Data records
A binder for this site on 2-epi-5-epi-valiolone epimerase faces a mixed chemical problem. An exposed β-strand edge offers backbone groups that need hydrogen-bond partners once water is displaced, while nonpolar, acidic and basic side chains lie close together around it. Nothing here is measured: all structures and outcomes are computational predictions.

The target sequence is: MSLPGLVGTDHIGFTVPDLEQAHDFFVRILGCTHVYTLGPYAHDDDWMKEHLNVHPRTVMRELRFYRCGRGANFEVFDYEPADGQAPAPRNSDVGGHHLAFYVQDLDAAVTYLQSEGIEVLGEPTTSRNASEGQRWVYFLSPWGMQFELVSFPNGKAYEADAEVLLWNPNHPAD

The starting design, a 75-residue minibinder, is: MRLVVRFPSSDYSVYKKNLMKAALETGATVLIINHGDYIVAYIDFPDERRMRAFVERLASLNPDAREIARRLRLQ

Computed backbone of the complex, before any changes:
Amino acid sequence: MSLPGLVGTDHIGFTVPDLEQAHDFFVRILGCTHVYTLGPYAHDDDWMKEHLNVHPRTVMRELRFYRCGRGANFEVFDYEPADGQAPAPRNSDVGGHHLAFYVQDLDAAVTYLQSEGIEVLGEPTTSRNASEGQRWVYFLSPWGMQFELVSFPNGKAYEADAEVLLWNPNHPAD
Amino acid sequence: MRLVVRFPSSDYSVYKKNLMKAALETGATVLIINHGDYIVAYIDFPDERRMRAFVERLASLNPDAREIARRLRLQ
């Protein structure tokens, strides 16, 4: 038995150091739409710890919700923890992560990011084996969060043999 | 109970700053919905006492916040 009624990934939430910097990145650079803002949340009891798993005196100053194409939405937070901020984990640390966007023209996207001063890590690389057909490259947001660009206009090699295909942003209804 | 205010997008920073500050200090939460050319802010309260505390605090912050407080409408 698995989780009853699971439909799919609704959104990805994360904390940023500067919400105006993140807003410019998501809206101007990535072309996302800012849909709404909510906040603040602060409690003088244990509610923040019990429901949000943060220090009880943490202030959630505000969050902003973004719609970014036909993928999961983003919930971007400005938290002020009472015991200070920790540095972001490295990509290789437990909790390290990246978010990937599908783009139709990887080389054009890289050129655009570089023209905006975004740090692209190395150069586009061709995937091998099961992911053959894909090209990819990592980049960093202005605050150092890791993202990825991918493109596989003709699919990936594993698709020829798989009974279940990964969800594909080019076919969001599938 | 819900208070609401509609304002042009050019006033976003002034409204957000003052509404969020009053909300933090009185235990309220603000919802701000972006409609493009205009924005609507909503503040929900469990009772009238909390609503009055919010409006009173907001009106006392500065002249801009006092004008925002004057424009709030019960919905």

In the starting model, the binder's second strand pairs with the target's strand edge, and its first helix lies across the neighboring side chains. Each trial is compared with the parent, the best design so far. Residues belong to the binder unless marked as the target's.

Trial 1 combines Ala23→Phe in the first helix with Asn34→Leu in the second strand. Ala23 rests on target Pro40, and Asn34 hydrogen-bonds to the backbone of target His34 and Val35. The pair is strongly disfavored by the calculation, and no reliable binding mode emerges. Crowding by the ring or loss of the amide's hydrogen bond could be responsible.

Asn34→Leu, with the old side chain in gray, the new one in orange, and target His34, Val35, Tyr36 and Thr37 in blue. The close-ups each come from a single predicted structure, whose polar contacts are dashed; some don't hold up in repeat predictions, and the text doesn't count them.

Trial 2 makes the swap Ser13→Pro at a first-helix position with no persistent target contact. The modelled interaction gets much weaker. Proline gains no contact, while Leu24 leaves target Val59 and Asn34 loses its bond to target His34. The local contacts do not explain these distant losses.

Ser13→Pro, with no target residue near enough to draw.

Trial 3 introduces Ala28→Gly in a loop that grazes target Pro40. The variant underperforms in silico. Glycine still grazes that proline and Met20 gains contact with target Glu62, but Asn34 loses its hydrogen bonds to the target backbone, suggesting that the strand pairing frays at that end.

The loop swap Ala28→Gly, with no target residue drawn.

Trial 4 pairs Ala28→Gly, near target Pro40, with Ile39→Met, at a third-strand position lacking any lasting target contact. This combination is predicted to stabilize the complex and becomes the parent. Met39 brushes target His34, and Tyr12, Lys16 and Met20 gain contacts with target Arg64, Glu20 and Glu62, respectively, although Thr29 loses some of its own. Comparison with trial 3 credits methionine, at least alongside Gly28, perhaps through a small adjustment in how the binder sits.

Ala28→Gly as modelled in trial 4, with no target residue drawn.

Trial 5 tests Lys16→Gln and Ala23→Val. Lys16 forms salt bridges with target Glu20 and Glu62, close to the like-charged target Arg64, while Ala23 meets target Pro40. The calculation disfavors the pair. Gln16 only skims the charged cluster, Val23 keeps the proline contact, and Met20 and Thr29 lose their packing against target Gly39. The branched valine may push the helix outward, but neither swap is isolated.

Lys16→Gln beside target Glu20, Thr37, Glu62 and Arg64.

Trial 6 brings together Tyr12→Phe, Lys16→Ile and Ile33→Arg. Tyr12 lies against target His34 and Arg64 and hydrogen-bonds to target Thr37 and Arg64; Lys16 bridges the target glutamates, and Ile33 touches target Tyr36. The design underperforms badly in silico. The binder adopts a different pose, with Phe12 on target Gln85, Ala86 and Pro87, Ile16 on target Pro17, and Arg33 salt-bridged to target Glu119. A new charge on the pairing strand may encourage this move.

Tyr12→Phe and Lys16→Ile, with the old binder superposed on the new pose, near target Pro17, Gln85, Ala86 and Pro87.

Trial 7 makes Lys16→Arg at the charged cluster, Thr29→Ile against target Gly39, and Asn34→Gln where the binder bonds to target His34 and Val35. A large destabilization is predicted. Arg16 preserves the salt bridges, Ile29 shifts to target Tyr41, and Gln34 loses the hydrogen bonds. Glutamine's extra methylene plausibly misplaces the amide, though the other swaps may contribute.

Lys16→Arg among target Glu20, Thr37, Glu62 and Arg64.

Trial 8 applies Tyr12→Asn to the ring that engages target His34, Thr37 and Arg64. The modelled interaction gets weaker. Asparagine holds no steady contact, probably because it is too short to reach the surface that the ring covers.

> **Aim of the exercise**
Every entry above should be retyped exactly as it appears.

> **Reply**
A binder for this site on 2-epi-5-epi-valiolone epimerase faces a mixed chemical problem. An exposed β-strand edge offers backbone groups that need hydrogen-bond partners once water is displaced, while nonpolar, acidic and basic side chains lie close together around it. Nothing here is measured: all structures and outcomes are computational predictions.

The target sequence is: MSLPGLVGTDHIGFTVPDLEQAHDFFVRILGCTHVYTLGPYAHDDDWMKEHLNVHPRTVMRELRFYRCGRGANFEVFDYEPADGQAPAPRNSDVGGHHLAFYVQDLDAAVTYLQSEGIEVLGEPTTSRNASEGQRWVYFLSPWGMQFELVSFPNGKAYEADAEVLLWNPNHPAD

The starting design, a 75-residue minibinder, is: MRLVVRFPSSDYSVYKKNLMKAALETGATVLIINHGDYIVAYIDFPDERRMRAFVERLASLNPDAREIARRLRLQ

Computed backbone of the complex, before any changes:
Amino acid sequence: MSLPGLVGTDHIGFTVPDLEQAHDFFVRILGCTHVYTLGPYAHDDDWMKEHLNVHPRTVMRELRFYRCGRGANFEVFDYEPADGQAPAPRNSDVGGHHLAFYVQDLDAAVTYLQSEGIEVLGEPTTSRNASEGQRWVYFLSPWGMQFELVSFPNGKAYEADAEVLLWNPNHPAD
Amino acid sequence: MRLVVRFPSSDYSVYKKNLMKAALETGATVLIINHGDYIVAYIDFPDERRMRAFVERLASLNPDAREIARRLRLQ
């Protein structure tokens, strides 16, 4: 038995150091739409710890919700923890992560990011084996969060043999 | 109970700053919905006492916040 009624990934939430910097990145650079803002949340009891798993005196100053194409939405937070901020984990640390966007023209996207001063890590690389057909490259947001660009206009090699295909942003209804 | 205010997008920073500050200090939460050319802010309260505390605090912050407080409408 698995989780009853699971439909799919609704959104990805994360904390940023500067919400105006993140807003410019998501809206101007990535072309996302800012849909709404909510906040603040602060409690003088244990509610923040019990429901949000943060220090009880943490202030959630505000969050902003973004719609970014036909993928999961983003919930971007400005938290002020009472015991200070920790540095972001490295990509290789437990909790390290990246978010990937599908783009139709990887080389054009890289050129655009570089023209905006975004740090692209190395150069586009061709995937091998099961992911053959894909090209990819990592980049960093202005605050150092890791993202990825991918493109596989003709699919990936594993698709020829798989009974279940990964969800594909080019076919969001599938 | 819900208070609401509609304002042009050019006033976003002034409204957000003052509404969020009053909300933090009185235990309220603000919802701000972006409609493009205009924005609507909503503040929900469990009772009238909390609503009055919010409006009173907001009106006392500065002249801009006092004008925002004057424009709030019960919905």

In the starting model, the binder's second strand pairs with the target's strand edge, and its first helix lies across the neighboring side chains. Each trial is compared with the parent, the best design so far. Residues belong to the binder unless marked as the target's.

Trial 1 combines Ala23→Phe in the first helix with Asn34→Leu in the second strand. Ala23 rests on target Pro40, and Asn34 hydrogen-bonds to the backbone of target His34 and Val35. The pair is strongly disfavored by the calculation, and no reliable binding mode emerges. Crowding by the ring or loss of the amide's hydrogen bond could be responsible.

Asn34→Leu, with the old side chain in gray, the new one in orange, and target His34, Val35, Tyr36 and Thr37 in blue. The close-ups each come from a single predicted structure, whose polar contacts are dashed; some don't hold up in repeat predictions, and the text doesn't count them.

Trial 2 makes the swap Ser13→Pro at a first-helix position with no persistent target contact. The modelled interaction gets much weaker. Proline gains no contact, while Leu24 leaves target Val59 and Asn34 loses its bond to target His34. The local contacts do not explain these distant losses.

Ser13→Pro, with no target residue near enough to draw.

Trial 3 introduces Ala28→Gly in a loop that grazes target Pro40. The variant underperforms in silico. Glycine still grazes that proline and Met20 gains contact with target Glu62, but Asn34 loses its hydrogen bonds to the target backbone, suggesting that the strand pairing frays at that end.

The loop swap Ala28→Gly, with no target residue drawn.

Trial 4 pairs Ala28→Gly, near target Pro40, with Ile39→Met, at a third-strand position lacking any lasting target contact. This combination is predicted to stabilize the complex and becomes the parent. Met39 brushes target His34, and Tyr12, Lys16 and Met20 gain contacts with target Arg64, Glu20 and Glu62, respectively, although Thr29 loses some of its own. Comparison with trial 3 credits methionine, at least alongside Gly28, perhaps through a small adjustment in how the binder sits.

Ala28→Gly as modelled in trial 4, with no target residue drawn.

Trial 5 tests Lys16→Gln and Ala23→Val. Lys16 forms salt bridges with target Glu20 and Glu62, close to the like-charged target Arg64, while Ala23 meets target Pro40. The calculation disfavors the pair. Gln16 only skims the charged cluster, Val23 keeps the proline contact, and Met20 and Thr29 lose their packing against target Gly39. The branched valine may push the helix outward, but neither swap is isolated.

Lys16→Gln beside target Glu20, Thr37, Glu62 and Arg64.

Trial 6 brings together Tyr12→Phe, Lys16→Ile and Ile33→Arg. Tyr12 lies against target His34 and Arg64 and hydrogen-bonds to target Thr37 and Arg64; Lys16 bridges the target glutamates, and Ile33 touches target Tyr36. The design underperforms badly in silico. The binder adopts a different pose, with Phe12 on target Gln85, Ala86 and Pro87, Ile16 on target Pro17, and Arg33 salt-bridged to target Glu119. A new charge on the pairing strand may encourage this move.

Tyr12→Phe and Lys16→Ile, with the old binder superposed on the new pose, near target Pro17, Gln85, Ala86 and Pro87.

Trial 7 makes Lys16→Arg at the charged cluster, Thr29→Ile against target Gly39, and Asn34→Gln where the binder bonds to target His34 and Val35. A large destabilization is predicted. Arg16 preserves the salt bridges, Ile29 shifts to target Tyr41, and Gln34 loses the hydrogen bonds. Glutamine's extra methylene plausibly misplaces the amide, though the other swaps may contribute.

Lys16→Arg among target Glu20, Thr37, Glu62 and Arg64.

Trial 8 applies Tyr12→Asn to the ring that engages target His34, Thr37 and Arg64. The modelled interaction gets weaker. Asparagine holds no steady contact, probably because it is too short to reach the surface that the ring covers.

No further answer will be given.